◆ **EXERCISE INSTRUCTIONS**
Below are records to transcribe exactly, without their pictures.

◆ **INPUT DATA**
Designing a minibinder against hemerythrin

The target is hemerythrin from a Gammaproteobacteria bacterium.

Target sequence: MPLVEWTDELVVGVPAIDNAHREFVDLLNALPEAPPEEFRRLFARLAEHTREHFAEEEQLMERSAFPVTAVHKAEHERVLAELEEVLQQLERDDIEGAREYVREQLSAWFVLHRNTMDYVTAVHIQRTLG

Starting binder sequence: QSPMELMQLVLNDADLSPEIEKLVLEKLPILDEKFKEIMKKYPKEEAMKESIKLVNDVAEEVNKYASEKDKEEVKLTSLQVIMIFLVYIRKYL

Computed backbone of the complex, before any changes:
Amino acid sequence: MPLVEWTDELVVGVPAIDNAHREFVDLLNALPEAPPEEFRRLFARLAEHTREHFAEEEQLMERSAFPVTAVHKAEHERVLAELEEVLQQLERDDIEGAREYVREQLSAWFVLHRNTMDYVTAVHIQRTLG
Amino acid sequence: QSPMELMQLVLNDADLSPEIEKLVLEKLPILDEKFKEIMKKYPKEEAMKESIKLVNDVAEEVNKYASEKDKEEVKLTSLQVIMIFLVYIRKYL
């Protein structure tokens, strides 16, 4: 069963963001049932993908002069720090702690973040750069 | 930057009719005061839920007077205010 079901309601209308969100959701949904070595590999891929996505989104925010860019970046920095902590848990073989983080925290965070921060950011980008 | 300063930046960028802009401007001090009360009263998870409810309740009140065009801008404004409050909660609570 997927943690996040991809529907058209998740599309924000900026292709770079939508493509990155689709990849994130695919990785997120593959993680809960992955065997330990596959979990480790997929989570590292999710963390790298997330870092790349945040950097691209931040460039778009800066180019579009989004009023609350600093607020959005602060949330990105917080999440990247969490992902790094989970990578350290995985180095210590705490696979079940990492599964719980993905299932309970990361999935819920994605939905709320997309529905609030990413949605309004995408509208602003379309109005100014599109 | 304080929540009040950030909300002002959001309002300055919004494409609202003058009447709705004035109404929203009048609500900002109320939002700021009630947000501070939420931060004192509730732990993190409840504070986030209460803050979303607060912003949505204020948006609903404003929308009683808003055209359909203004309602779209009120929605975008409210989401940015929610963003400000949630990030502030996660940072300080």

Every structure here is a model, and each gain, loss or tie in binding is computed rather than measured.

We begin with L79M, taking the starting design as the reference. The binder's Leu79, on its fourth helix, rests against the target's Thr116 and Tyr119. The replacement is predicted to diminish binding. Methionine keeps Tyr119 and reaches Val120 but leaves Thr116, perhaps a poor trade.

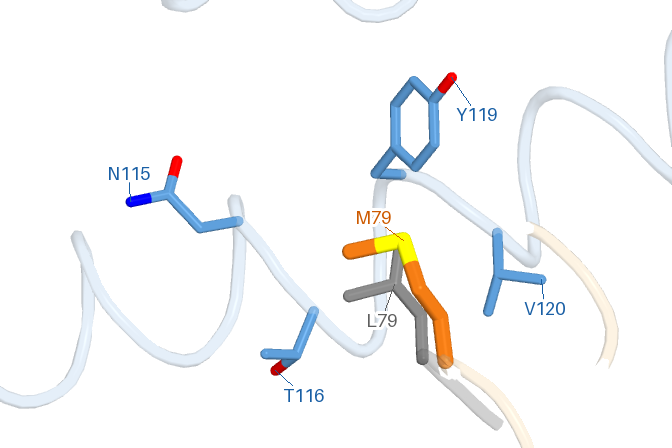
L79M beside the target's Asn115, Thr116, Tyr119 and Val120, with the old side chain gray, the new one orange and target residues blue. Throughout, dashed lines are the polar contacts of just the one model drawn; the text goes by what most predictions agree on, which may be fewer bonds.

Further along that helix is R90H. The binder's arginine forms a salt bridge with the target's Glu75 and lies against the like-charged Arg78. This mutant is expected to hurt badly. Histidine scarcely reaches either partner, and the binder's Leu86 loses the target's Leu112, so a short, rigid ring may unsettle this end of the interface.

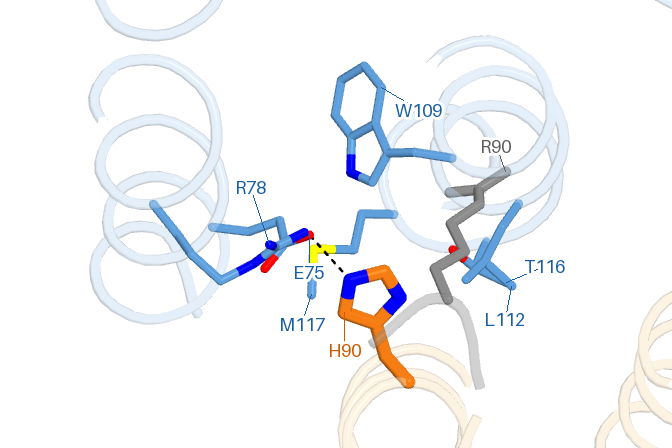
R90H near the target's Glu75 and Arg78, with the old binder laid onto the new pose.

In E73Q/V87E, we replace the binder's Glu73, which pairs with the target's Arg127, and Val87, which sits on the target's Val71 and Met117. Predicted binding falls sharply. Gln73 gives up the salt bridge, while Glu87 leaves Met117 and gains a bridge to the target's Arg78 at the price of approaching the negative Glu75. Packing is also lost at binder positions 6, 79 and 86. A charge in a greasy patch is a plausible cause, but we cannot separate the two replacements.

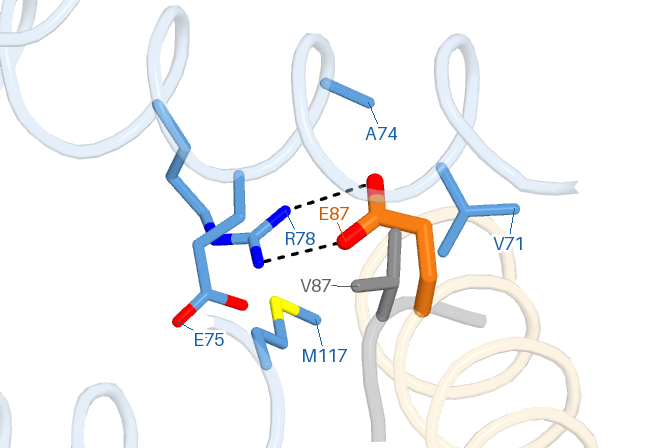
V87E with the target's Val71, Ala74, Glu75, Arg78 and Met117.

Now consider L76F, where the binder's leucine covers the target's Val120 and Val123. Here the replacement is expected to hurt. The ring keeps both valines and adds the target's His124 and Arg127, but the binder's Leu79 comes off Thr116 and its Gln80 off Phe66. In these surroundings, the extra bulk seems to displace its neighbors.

◆ **YOUR RESPONSE**
Designing a minibinder against hemerythrin

The target is hemerythrin from a Gammaproteobacteria bacterium.

Target sequence: MPLVEWTDELVVGVPAIDNAHREFVDLLNALPEAPPEEFRRLFARLAEHTREHFAEEEQLMERSAFPVTAVHKAEHERVLAELEEVLQQLERDDIEGAREYVREQLSAWFVLHRNTMDYVTAVHIQRTLG

Starting binder sequence: QSPMELMQLVLNDADLSPEIEKLVLEKLPILDEKFKEIMKKYPKEEAMKESIKLVNDVAEEVNKYASEKDKEEVKLTSLQVIMIFLVYIRKYL

Computed backbone of the complex, before any changes:
Amino acid sequence: MPLVEWTDELVVGVPAIDNAHREFVDLLNALPEAPPEEFRRLFARLAEHTREHFAEEEQLMERSAFPVTAVHKAEHERVLAELEEVLQQLERDDIEGAREYVREQLSAWFVLHRNTMDYVTAVHIQRTLG
Amino acid sequence: QSPMELMQLVLNDADLSPEIEKLVLEKLPILDEKFKEIMKKYPKEEAMKESIKLVNDVAEEVNKYASEKDKEEVKLTSLQVIMIFLVYIRKYL
């Protein structure tokens, strides 16, 4: 069963963001049932993908002069720090702690973040750069 | 930057009719005061839920007077205010 079901309601209308969100959701949904070595590999891929996505989104925010860019970046920095902590848990073989983080925290965070921060950011980008 | 300063930046960028802009401007001090009360009263998870409810309740009140065009801008404004409050909660609570 997927943690996040991809529907058209998740599309924000900026292709770079939508493509990155689709990849994130695919990785997120593959993680809960992955065997330990596959979990480790997929989570590292999710963390790298997330870092790349945040950097691209931040460039778009800066180019579009989004009023609350600093607020959005602060949330990105917080999440990247969490992902790094989970990578350290995985180095210590705490696979079940990492599964719980993905299932309970990361999935819920994605939905709320997309529905609030990413949605309004995408509208602003379309109005100014599109 | 304080929540009040950030909300002002959001309002300055919004494409609202003058009447709705004035109404929203009048609500900002109320939002700021009630947000501070939420931060004192509730732990993190409840504070986030209460803050979303607060912003949505204020948006609903404003929308009683808003055209359909203004309602779209009120929605975008409210989401940015929610963003400000949630990030502030996660940072300080």

Every structure here is a model, and each gain, loss or tie in binding is computed rather than measured.

We begin with L79M, taking the starting design as the reference. The binder's Leu79, on its fourth helix, rests against the target's Thr116 and Tyr119. The replacement is predicted to diminish binding. Methionine keeps Tyr119 and reaches Val120 but leaves Thr116, perhaps a poor trade.

L79M beside the target's Asn115, Thr116, Tyr119 and Val120, with the old side chain gray, the new one orange and target residues blue. Throughout, dashed lines are the polar contacts of just the one model drawn; the text goes by what most predictions agree on, which may be fewer bonds.

Further along that helix is R90H. The binder's arginine forms a salt bridge with the target's Glu75 and lies against the like-charged Arg78. This mutant is expected to hurt badly. Histidine scarcely reaches either partner, and the binder's Leu86 loses the target's Leu112, so a short, rigid ring may unsettle this end of the interface.

R90H near the target's Glu75 and Arg78, with the old binder laid onto the new pose.

In E73Q/V87E, we replace the binder's Glu73, which pairs with the target's Arg127, and Val87, which sits on the target's Val71 and Met117. Predicted binding falls sharply. Gln73 gives up the salt bridge, while Glu87 leaves Met117 and gains a bridge to the target's Arg78 at the price of approaching the negative Glu75. Packing is also lost at binder positions 6, 79 and 86. A charge in a greasy patch is a plausible cause, but we cannot separate the two replacements.

V87E with the target's Val71, Ala74, Glu75, Arg78 and Met117.

Now consider L76F, where the binder's leucine covers the target's Val120 and Val123. Here the replacement is expected to hurt. The ring keeps both valines and adds the target's His124 and Arg127, but the binder's Leu79 comes off Thr116 and its Gln80 off Phe66. In these surroundings, the extra bulk seems to displace its neighbors.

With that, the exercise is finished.